Requirement
Please count the lines in these records that contain "from" and give only that count.

====== Data to use

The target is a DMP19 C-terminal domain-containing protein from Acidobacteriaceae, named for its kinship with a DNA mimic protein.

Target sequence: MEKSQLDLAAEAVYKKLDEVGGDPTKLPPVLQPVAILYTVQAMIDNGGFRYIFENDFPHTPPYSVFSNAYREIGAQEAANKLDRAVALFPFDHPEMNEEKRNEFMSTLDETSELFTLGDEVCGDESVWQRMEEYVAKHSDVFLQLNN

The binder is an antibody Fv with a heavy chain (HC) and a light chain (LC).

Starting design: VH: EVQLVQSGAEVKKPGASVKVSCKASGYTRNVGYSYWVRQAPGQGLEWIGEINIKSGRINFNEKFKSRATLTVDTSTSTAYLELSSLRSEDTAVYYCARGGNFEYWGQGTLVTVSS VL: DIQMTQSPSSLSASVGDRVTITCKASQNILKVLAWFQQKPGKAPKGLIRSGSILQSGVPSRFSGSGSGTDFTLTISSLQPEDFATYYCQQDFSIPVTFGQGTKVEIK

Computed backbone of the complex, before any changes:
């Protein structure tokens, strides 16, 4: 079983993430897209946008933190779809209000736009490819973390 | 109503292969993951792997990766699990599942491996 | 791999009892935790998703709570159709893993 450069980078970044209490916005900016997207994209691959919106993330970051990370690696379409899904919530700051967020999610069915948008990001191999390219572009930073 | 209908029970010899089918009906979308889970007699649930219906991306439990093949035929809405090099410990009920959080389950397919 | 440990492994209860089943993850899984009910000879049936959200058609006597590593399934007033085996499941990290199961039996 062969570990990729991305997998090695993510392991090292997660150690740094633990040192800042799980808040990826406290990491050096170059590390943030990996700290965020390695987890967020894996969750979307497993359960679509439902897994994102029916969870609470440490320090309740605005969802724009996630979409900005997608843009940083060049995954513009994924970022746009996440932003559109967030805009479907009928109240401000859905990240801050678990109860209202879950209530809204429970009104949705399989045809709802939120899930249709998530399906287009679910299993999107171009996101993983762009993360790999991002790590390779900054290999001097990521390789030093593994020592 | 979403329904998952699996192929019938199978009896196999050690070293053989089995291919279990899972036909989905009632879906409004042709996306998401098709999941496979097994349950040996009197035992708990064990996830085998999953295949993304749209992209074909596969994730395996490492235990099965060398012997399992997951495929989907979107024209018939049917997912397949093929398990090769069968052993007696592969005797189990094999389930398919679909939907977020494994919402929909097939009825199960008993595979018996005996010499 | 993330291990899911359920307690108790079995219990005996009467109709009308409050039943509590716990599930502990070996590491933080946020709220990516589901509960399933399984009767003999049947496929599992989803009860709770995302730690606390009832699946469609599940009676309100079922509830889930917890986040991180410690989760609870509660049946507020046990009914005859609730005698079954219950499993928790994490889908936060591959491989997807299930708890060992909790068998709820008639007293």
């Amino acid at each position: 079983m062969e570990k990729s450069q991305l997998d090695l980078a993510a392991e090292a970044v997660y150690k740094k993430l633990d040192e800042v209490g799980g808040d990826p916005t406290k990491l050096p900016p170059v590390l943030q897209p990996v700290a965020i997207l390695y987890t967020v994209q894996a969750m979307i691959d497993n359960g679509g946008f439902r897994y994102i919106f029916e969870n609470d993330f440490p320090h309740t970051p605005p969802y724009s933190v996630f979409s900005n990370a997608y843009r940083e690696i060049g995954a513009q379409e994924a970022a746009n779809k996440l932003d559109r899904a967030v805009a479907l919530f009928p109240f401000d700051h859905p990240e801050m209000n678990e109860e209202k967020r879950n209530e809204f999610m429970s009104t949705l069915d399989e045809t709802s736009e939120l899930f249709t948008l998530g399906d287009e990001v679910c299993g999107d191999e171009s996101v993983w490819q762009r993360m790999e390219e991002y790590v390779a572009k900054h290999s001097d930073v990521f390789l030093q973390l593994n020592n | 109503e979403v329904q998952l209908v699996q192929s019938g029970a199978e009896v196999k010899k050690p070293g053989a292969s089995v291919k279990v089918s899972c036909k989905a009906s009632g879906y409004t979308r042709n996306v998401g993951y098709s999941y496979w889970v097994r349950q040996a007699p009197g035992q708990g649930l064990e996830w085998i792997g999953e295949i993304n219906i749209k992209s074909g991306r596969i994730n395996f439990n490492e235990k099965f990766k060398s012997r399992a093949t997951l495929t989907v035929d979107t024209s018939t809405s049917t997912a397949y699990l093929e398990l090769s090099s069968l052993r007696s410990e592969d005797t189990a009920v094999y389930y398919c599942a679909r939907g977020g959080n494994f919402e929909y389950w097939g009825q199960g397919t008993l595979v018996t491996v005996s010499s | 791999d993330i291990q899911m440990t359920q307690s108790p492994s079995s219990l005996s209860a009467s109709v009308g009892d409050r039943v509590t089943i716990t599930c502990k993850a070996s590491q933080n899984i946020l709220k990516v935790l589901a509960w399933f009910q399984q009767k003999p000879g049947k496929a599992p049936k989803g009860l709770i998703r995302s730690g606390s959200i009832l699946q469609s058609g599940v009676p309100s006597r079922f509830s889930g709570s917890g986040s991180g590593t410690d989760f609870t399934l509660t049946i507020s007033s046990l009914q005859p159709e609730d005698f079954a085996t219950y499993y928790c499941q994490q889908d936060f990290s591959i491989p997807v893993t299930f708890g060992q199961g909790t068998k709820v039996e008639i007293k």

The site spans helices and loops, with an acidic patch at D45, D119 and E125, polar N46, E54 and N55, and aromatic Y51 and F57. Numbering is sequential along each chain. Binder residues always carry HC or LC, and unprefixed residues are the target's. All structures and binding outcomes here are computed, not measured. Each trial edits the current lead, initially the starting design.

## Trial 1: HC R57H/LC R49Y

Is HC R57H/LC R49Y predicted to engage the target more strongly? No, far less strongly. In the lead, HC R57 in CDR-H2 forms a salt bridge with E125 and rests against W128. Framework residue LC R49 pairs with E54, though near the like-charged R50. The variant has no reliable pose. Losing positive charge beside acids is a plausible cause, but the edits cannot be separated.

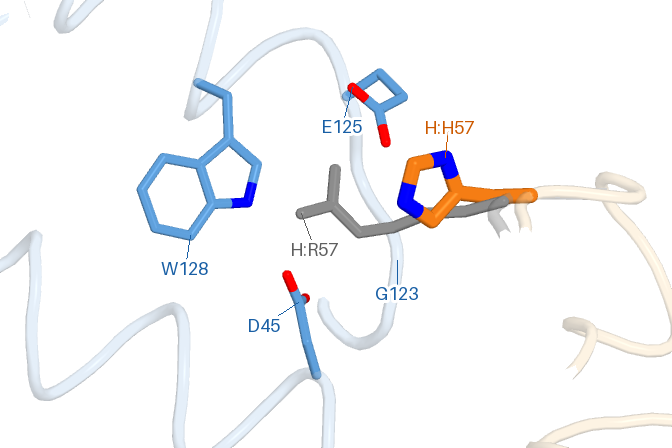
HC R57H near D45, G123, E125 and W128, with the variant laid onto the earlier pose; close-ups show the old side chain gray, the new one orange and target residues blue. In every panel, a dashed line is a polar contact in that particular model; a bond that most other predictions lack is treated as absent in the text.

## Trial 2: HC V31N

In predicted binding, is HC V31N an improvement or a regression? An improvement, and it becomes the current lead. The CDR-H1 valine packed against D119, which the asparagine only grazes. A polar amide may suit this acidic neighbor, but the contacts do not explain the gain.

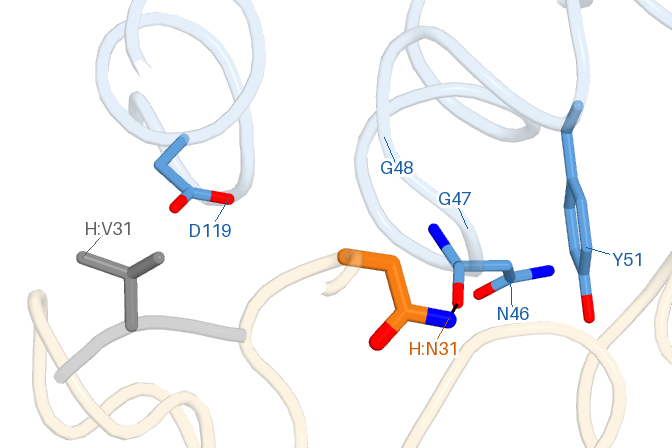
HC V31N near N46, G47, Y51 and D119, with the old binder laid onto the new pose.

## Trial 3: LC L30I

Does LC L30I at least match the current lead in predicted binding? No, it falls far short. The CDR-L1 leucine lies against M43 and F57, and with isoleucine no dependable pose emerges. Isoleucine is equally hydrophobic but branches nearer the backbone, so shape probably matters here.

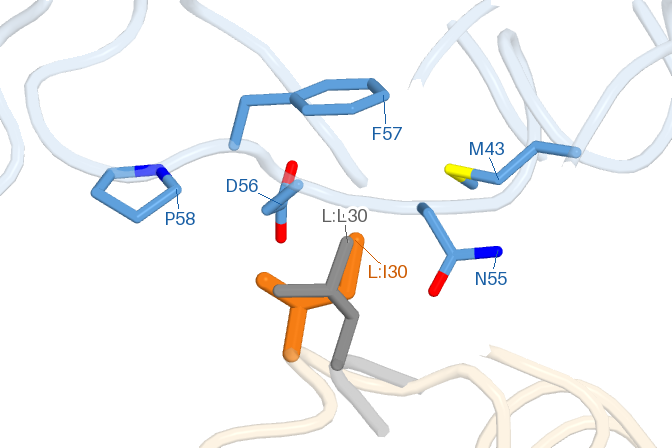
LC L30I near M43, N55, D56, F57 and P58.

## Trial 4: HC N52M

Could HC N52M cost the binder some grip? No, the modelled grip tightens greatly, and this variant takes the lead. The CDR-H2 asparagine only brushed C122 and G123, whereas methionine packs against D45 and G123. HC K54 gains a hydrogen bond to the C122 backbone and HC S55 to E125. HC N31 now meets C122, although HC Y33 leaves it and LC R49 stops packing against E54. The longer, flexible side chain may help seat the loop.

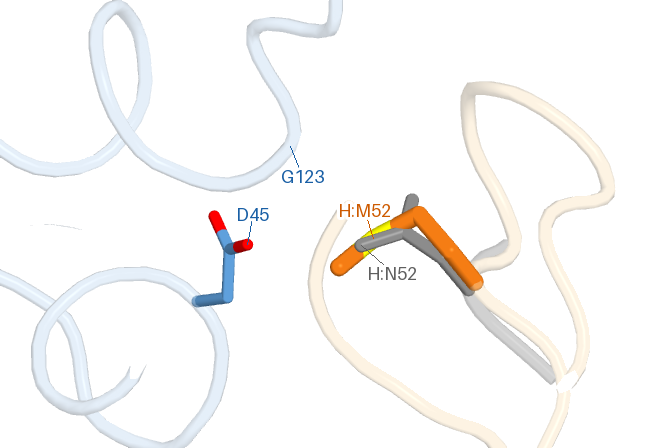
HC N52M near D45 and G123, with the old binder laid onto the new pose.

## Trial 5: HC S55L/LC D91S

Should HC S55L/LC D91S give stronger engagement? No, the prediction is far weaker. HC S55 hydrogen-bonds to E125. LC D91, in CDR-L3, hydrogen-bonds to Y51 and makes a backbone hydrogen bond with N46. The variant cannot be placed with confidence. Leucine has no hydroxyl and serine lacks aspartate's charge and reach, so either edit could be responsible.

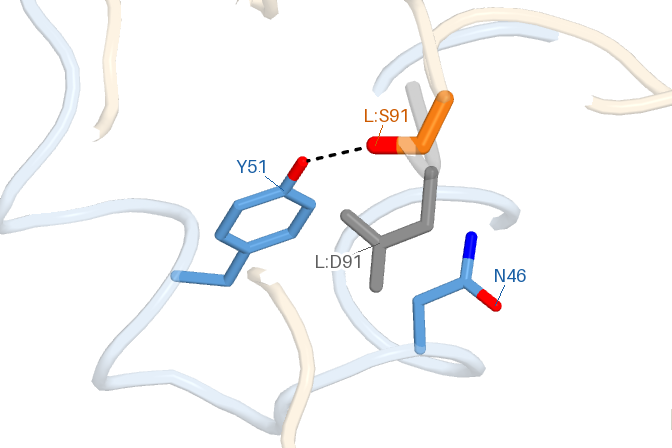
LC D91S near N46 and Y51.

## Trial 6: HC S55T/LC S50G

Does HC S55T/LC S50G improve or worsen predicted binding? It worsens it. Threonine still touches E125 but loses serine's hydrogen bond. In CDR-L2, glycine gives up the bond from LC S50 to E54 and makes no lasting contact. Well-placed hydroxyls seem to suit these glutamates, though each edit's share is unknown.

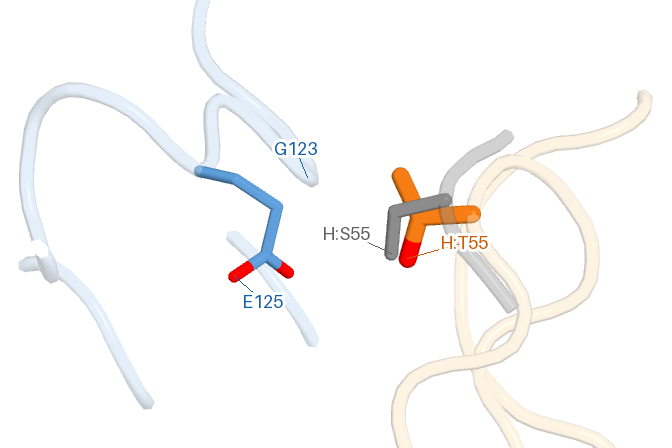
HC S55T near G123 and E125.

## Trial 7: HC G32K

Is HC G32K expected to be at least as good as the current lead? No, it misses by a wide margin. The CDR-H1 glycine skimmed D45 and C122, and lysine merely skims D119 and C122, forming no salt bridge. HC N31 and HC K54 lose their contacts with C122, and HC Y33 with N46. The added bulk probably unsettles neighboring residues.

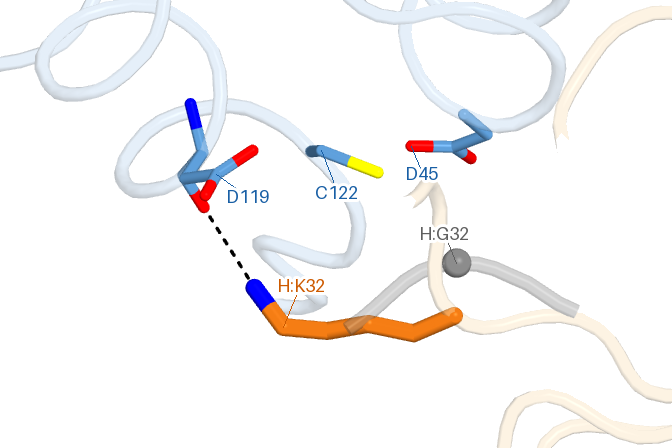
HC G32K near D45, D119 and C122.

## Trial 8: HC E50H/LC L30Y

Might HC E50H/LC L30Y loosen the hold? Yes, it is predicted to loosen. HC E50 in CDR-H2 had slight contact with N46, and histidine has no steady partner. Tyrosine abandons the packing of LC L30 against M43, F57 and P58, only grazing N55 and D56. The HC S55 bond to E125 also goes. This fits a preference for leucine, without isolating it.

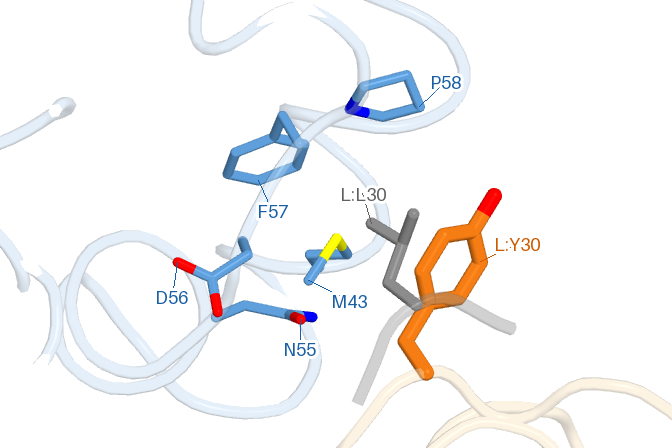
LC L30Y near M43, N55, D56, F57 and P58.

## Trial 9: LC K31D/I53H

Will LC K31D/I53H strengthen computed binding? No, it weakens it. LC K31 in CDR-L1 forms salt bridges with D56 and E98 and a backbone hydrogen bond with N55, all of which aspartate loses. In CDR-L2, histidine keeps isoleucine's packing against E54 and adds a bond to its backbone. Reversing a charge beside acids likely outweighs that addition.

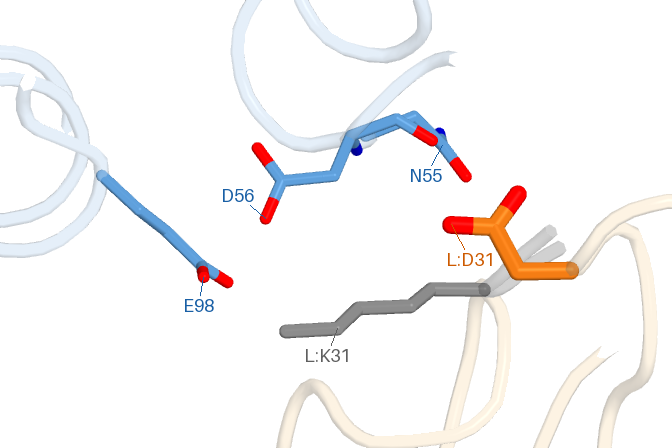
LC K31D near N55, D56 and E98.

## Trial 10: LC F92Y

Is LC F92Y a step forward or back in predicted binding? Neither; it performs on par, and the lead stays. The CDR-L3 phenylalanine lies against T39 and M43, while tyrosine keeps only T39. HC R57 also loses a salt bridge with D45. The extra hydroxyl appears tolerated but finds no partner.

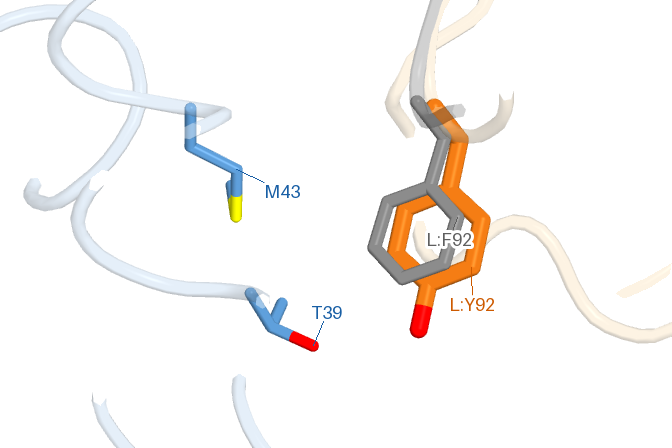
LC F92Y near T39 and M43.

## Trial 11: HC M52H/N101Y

============

Answer space
2